综上所述,佐二孙的再审请求不能成立,本院不予支持,遂判决维持广东省高级人民法院(2016)粤民终262号民事判决。本判决为终审判决。

三、律师复盘

(一)适用内地、香港法律天地之别,体现在遗嘱效力、法定继承顺位、共同财产范围

在(2019)最高法民申3532号一案中,之所以诉讼两方要在被继承人珍妮死亡时的经常居所地争议的核心,就是继承关系(包括继承人范围、继承顺位)到底是适用中国内地法律、还是适用香港法律的问题。如果适用中国内地法律,父母就是第一顺位继承人,珍妮的父母以及转继承的其他娘家人就能继承;如果适用香港法律,珍妮在有丈夫和孩子的情况下,遗产由丈夫和孩子继承,父母不能参与继承。所以有了适用何国/地法律之争。

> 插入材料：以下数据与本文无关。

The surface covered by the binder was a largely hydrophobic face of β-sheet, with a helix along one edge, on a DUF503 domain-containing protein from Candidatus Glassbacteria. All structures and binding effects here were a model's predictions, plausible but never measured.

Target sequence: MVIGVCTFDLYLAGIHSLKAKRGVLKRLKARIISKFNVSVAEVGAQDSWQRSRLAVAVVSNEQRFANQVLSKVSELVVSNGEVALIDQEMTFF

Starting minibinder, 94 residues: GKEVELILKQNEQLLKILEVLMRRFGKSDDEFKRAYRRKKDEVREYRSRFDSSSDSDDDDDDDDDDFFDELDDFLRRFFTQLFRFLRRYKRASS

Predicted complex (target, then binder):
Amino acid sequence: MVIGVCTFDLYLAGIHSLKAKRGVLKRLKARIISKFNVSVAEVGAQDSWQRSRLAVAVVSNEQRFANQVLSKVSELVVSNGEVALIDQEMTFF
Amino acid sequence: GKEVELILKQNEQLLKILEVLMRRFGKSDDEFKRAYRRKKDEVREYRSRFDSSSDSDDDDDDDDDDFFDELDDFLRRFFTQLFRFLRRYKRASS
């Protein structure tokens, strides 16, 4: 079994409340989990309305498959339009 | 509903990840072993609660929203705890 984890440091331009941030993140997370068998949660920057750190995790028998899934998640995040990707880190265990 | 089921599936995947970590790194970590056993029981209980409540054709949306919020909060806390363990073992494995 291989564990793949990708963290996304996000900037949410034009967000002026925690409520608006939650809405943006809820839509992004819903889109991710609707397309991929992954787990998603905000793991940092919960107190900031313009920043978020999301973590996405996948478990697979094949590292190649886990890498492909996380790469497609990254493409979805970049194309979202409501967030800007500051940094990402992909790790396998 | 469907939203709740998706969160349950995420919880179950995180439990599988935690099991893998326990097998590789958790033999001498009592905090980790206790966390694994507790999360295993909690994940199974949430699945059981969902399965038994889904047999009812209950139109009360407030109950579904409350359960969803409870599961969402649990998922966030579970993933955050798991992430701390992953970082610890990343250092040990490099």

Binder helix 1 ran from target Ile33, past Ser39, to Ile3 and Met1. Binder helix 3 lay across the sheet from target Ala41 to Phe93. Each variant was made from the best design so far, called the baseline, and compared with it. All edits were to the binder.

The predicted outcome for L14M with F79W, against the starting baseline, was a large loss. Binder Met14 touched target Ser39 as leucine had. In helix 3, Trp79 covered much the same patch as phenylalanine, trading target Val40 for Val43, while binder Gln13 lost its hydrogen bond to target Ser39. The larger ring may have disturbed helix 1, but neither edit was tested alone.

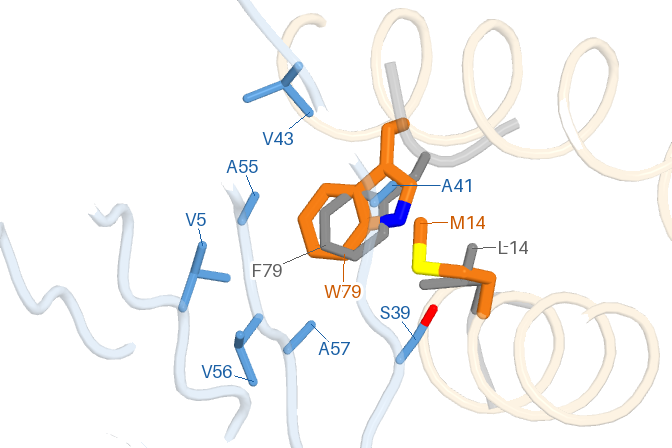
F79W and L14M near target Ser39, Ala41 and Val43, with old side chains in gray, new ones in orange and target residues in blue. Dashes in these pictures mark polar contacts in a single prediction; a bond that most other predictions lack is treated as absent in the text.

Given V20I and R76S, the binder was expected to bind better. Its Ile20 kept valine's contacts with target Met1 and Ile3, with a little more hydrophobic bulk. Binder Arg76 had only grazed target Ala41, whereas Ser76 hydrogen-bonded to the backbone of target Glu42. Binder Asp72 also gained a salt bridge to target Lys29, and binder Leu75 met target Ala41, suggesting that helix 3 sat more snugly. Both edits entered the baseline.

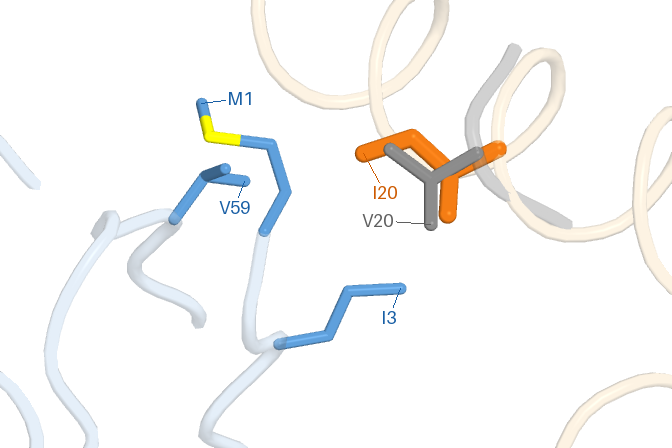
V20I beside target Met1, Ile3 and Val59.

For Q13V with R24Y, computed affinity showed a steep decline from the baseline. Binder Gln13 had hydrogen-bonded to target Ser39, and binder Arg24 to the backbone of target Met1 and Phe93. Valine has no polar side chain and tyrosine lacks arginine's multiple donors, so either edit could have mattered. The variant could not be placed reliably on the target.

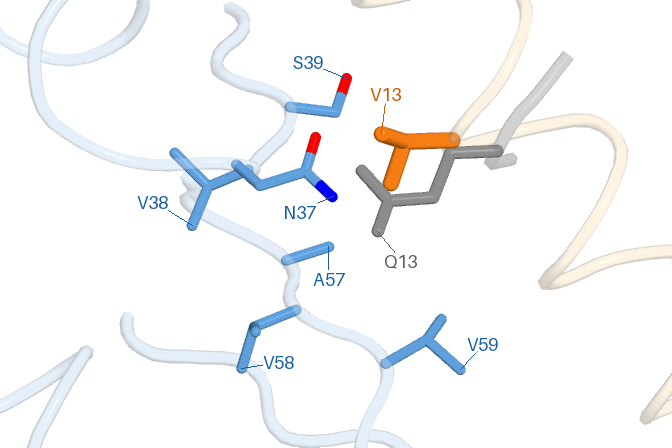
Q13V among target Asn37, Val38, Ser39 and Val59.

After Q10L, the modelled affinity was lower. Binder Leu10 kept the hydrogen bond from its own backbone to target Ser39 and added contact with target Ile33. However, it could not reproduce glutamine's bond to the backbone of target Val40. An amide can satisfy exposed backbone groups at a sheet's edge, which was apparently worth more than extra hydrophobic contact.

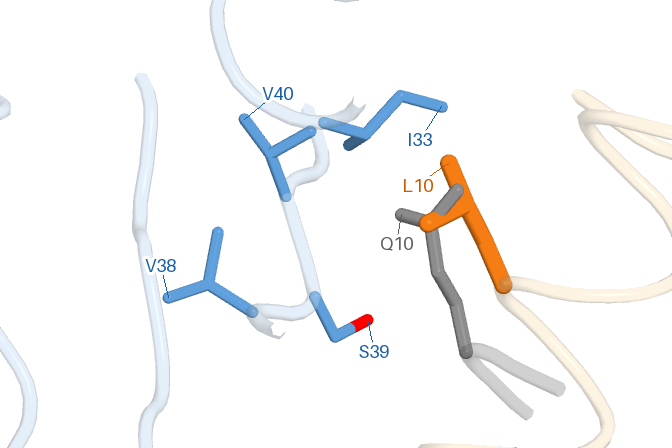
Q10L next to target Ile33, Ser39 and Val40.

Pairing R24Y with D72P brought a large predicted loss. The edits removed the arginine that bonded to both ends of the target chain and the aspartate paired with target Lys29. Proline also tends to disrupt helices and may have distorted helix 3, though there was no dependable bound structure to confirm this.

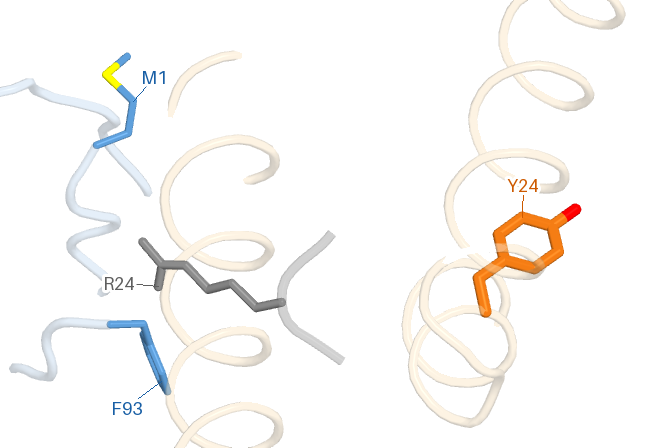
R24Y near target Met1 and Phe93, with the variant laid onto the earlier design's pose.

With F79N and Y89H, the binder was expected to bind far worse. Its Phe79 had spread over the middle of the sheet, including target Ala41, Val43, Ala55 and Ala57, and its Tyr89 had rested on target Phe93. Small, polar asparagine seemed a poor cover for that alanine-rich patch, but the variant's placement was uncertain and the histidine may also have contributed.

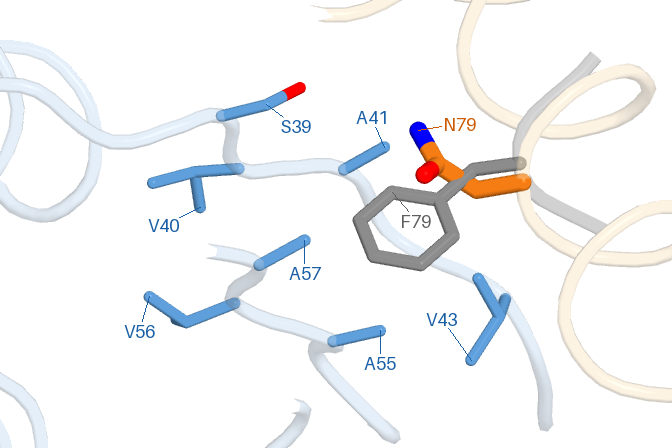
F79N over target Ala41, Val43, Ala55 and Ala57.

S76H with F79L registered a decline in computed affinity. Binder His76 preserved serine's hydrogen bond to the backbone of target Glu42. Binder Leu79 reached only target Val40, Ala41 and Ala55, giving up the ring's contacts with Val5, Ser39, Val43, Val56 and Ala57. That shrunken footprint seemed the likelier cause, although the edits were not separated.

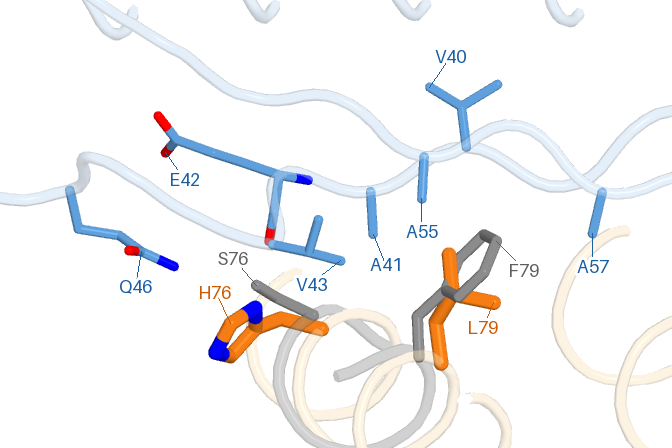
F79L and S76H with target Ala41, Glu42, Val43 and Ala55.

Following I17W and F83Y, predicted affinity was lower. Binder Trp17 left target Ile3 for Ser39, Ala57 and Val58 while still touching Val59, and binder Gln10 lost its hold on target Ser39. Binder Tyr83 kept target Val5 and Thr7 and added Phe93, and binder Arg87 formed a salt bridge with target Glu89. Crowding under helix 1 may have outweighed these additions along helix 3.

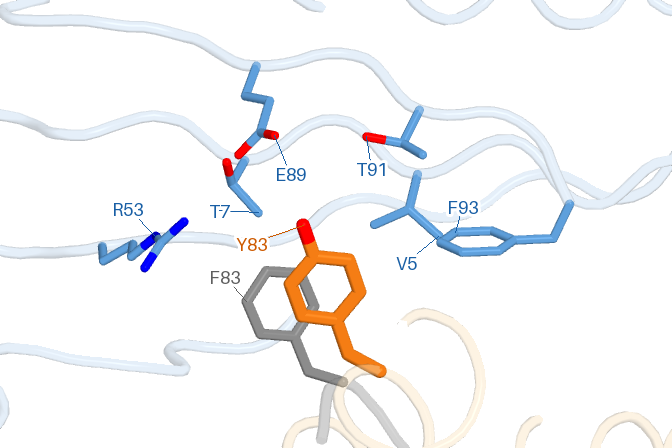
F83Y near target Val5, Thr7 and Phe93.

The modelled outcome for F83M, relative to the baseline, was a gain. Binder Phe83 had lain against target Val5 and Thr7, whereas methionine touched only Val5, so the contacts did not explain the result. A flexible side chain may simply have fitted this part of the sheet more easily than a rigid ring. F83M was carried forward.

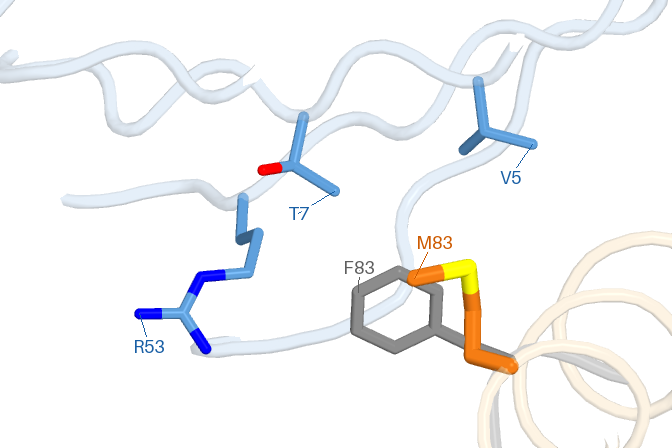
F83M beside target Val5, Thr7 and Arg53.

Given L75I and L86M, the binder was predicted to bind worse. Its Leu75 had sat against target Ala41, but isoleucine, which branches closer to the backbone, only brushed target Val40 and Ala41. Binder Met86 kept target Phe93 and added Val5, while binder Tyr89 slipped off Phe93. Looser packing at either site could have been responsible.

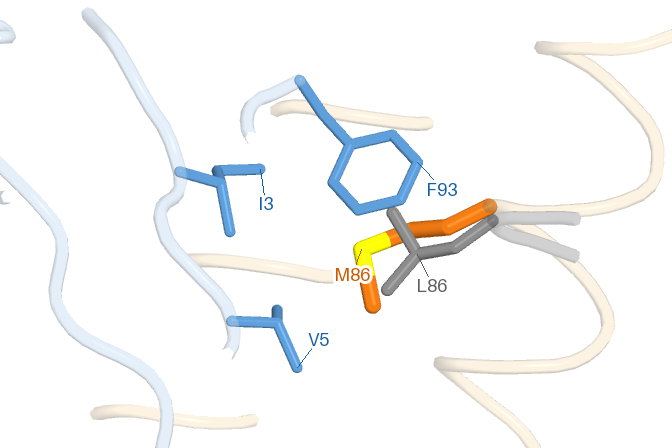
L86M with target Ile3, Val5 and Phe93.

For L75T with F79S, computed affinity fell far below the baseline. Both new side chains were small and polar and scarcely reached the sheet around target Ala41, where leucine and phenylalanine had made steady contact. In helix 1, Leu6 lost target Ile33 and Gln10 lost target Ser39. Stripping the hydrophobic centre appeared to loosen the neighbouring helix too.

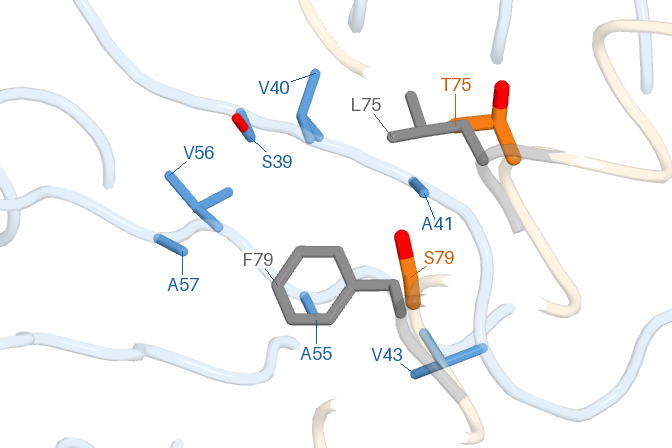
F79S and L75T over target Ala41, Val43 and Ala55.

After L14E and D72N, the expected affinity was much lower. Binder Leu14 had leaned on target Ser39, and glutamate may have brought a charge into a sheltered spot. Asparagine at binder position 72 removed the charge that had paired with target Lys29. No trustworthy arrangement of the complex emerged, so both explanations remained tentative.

要注意的是,2005年珍妮去世时,距离2012年4月《涉外民事法律关系适用法》的生效实施还有多年的时间,所以法院在本案中,适用当时的《民通意见》第9条和《继承法》第36条处理的。适用中国内地法律,对珍妮父母有利。所以他们对判决不服要上诉。

(二)“夫妻共同财产”认定决定遗产范围,适用内地与香港法律,相差甚远

在内地,珍妮丈夫甄先声名下有几十套房产,如果适用中国内地法律,这些房产的一半,也是遗产。但如果适用香港法律,根据香港《已婚者地位条例》第四条,在男方名下的房产,不必然属于珍妮共有,当然也不能必然划到遗产范围。

而甄先声在中国境内的几十套房产,算是共同财产还是非必然的共同财产呢?就要看适用哪个地方的法律。对于夫妻共同财产准据法的适用,2012年之前,中国内地法没有明确规定。而根据《涉外民事法律关系适用法》第二条的规定:“涉外民事关系法律适用法实施以前发生的涉外民事关系,人民法院应当根据该涉外民事关系发生时的有关法律规定确定应当适用的法律;当时法律没有规定的,可以参照涉外民事关系法律适用法的规定确定”。因此,本案中,法院就适用了2012年开始实施的《涉外民事法律关系适用法》及最高院关于适用该法的司法解释。而本案中,珍妮和甄先声没有协议约定夫妻财产关系适用的法律,故依据《涉外民事法律关系适用法》的第12条,以及该法司法解释的第19条,关于是否夫妻共同财产,适用双方共同经常居住地法律,即中国香港特别行政区法律。这样,珍妮丈夫甄先声名下的十几套房产,自然不必然是共同财产、不能作为珍妮的遗产了!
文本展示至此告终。